When a variable passes out of scope is the memory freed up in the same way that the dynamic memory would be with delete |
This is true. Sorta. See info about the stack at the end of this post.
I have also read that when a dynamically allocated variable passes from scope its memory is released without having to use the keyword delete |
This is false. One of the entire reasons you'd want to use dynamic memory is the ability to control it's lifetime. It does
not automatically delete itself. You must do it or it stays allocated forever (or really until the program ends).
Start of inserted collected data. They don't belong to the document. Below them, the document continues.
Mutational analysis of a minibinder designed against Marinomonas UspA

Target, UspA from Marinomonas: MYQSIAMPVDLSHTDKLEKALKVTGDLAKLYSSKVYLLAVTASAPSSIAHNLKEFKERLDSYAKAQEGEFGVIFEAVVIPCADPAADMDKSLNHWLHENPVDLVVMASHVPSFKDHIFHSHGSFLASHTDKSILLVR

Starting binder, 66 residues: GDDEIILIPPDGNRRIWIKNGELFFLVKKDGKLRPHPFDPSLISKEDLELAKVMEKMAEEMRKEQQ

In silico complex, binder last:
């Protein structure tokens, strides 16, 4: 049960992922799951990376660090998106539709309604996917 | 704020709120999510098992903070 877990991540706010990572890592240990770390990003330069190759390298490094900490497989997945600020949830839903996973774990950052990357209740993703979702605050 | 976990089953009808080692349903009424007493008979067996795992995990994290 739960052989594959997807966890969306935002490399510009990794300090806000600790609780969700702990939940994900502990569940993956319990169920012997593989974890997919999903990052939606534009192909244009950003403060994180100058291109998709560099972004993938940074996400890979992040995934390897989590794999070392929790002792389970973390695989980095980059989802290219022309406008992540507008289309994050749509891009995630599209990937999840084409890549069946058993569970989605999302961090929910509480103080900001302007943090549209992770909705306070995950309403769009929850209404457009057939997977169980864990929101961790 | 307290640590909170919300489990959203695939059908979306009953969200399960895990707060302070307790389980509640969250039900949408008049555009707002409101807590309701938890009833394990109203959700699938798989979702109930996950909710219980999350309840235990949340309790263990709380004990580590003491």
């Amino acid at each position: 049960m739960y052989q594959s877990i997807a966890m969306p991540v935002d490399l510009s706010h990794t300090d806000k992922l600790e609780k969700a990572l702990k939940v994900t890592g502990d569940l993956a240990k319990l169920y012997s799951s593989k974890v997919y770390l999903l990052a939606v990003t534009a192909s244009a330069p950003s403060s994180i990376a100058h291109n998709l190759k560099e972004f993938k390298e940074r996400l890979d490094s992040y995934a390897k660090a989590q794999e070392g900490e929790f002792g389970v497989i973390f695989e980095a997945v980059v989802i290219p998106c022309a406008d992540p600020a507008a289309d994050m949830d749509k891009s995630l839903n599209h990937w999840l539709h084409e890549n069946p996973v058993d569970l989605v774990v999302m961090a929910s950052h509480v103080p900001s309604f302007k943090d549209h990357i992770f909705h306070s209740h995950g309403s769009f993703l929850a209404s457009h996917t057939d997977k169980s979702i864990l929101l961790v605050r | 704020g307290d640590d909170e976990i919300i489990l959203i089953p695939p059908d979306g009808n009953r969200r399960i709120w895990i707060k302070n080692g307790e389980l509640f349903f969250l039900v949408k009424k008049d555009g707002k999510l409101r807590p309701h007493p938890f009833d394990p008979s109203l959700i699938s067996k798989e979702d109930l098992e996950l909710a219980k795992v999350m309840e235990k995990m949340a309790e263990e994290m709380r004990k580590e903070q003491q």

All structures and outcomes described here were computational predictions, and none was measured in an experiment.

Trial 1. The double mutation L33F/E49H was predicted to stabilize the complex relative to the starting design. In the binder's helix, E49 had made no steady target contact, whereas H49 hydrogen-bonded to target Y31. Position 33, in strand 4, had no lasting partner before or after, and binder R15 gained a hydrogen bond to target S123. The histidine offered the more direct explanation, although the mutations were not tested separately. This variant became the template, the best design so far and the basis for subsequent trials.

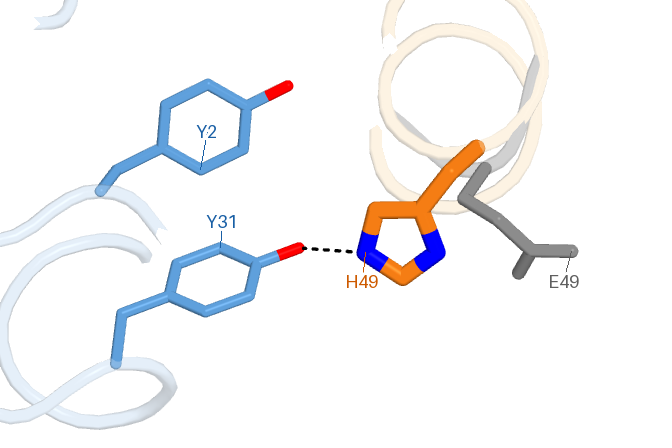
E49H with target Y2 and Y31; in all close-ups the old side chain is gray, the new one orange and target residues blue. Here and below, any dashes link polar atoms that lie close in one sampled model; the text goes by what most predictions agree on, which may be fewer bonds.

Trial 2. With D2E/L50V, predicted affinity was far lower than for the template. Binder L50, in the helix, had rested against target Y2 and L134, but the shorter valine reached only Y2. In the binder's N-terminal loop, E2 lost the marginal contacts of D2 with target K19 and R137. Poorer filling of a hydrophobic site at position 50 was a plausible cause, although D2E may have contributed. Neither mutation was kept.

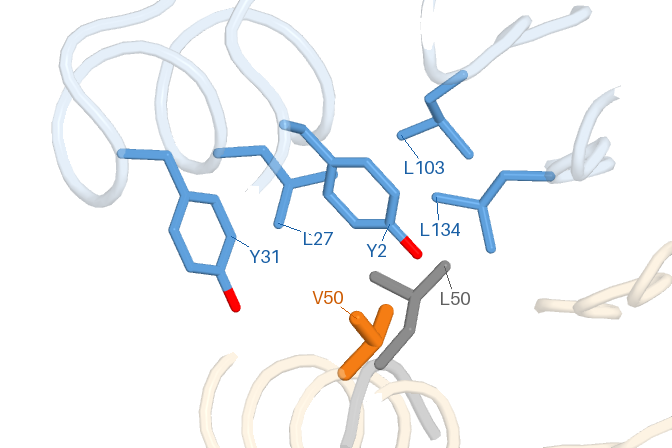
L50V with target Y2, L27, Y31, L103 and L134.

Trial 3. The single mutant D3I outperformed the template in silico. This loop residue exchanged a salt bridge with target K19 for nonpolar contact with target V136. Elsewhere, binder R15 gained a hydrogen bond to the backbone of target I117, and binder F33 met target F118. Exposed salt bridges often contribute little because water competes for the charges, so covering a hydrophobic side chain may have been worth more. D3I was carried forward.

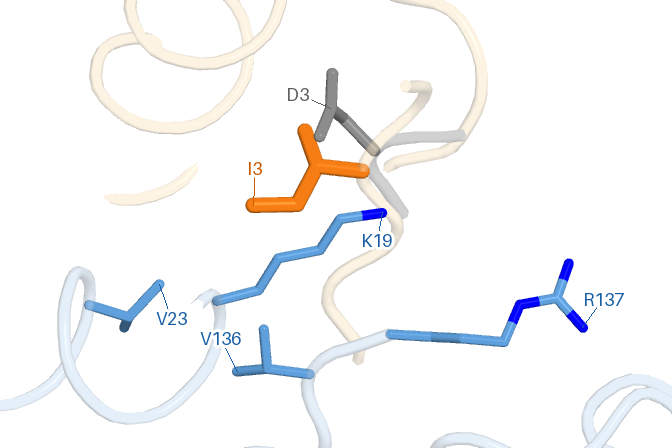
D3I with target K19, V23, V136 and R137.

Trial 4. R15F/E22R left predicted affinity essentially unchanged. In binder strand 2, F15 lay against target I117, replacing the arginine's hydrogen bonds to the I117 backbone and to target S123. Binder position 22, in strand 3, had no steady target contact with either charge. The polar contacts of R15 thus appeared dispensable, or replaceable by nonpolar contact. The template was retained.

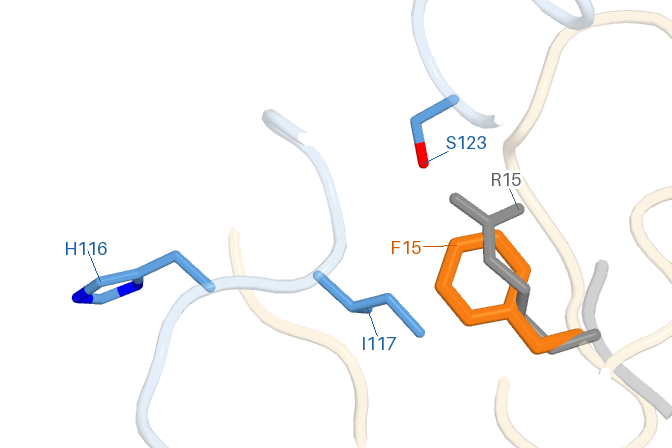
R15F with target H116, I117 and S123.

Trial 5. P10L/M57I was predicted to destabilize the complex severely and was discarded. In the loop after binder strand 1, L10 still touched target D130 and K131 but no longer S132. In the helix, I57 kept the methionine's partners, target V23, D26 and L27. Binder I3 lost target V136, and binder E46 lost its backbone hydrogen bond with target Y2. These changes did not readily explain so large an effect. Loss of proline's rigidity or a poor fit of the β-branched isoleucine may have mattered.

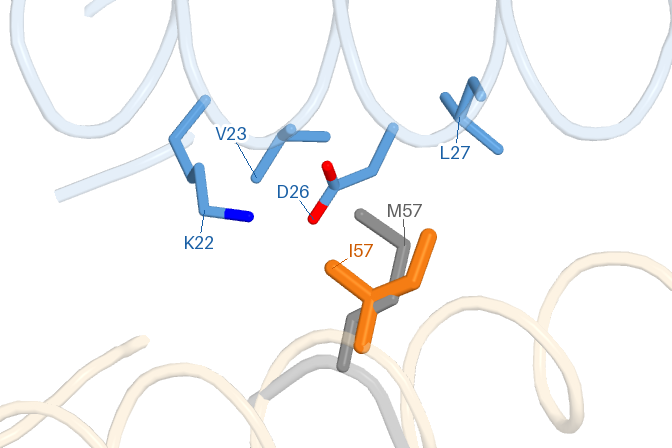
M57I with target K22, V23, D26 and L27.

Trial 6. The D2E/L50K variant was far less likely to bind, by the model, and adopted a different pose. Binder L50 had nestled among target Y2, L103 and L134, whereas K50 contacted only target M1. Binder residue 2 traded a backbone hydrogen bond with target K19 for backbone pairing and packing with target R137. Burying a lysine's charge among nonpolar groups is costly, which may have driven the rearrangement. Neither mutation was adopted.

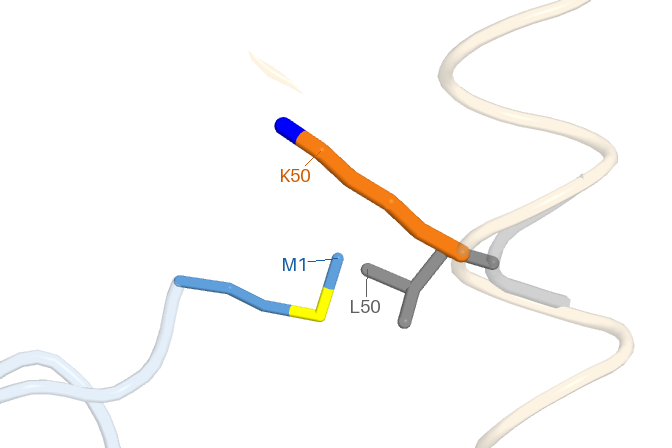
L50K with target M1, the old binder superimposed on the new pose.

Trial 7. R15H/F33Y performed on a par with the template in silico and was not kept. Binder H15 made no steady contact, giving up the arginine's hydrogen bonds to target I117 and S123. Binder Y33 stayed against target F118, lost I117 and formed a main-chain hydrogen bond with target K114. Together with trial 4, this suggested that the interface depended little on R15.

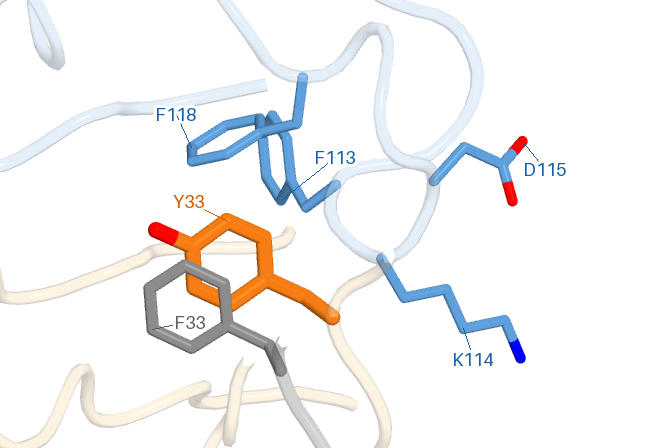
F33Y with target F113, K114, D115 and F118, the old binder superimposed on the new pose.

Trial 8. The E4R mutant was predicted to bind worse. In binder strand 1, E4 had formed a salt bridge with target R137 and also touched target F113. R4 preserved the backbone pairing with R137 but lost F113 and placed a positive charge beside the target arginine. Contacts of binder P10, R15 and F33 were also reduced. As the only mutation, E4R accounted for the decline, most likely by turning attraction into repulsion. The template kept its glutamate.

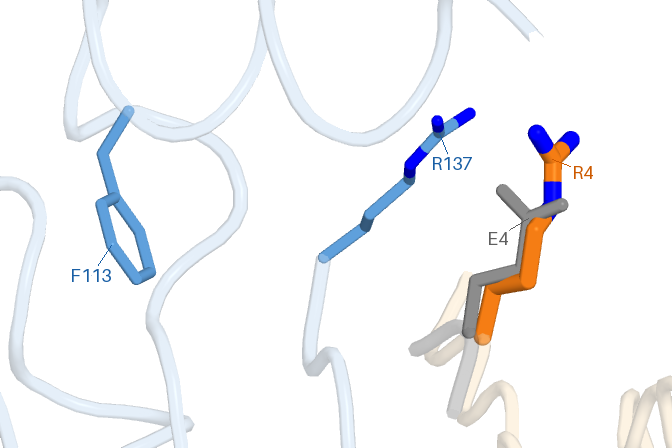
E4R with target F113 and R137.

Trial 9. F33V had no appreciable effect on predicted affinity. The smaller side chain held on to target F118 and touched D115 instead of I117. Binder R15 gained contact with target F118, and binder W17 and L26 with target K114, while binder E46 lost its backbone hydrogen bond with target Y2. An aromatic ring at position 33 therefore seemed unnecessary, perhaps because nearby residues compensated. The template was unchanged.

Other languages (C#, Java), have a garbage collector which gets rid of dynamically allocated memory that is no longer in use, but
C and C++ do not.
would it not be more efficient to use dynamic memory, use a pointer, and then free the memory up with delete immediately when and after I need the memory location? |
No that would not be more efficient because memory allocation is a more complex task than that.
How it works with locally allocated variables is there's a stack. Your program has a bunch of stack space allocated for it when it starts up. And whenever you enter a function, all the local vars that function uses go on the stack.
So as you get deeper and deeper in function calls, you use more and more of the stack. But as you exit those functions, you get that stack space back.
Note that all this memory is allocated up-front. So putting it on/off the stack doesn't really allocate new space, it just uses the space that's already there.
Therefore, as long as you don't exceed your stack space (which is actually hard to do unless you put really, really large objects/arrays on the stack) -- then putting things on the stack is harmless.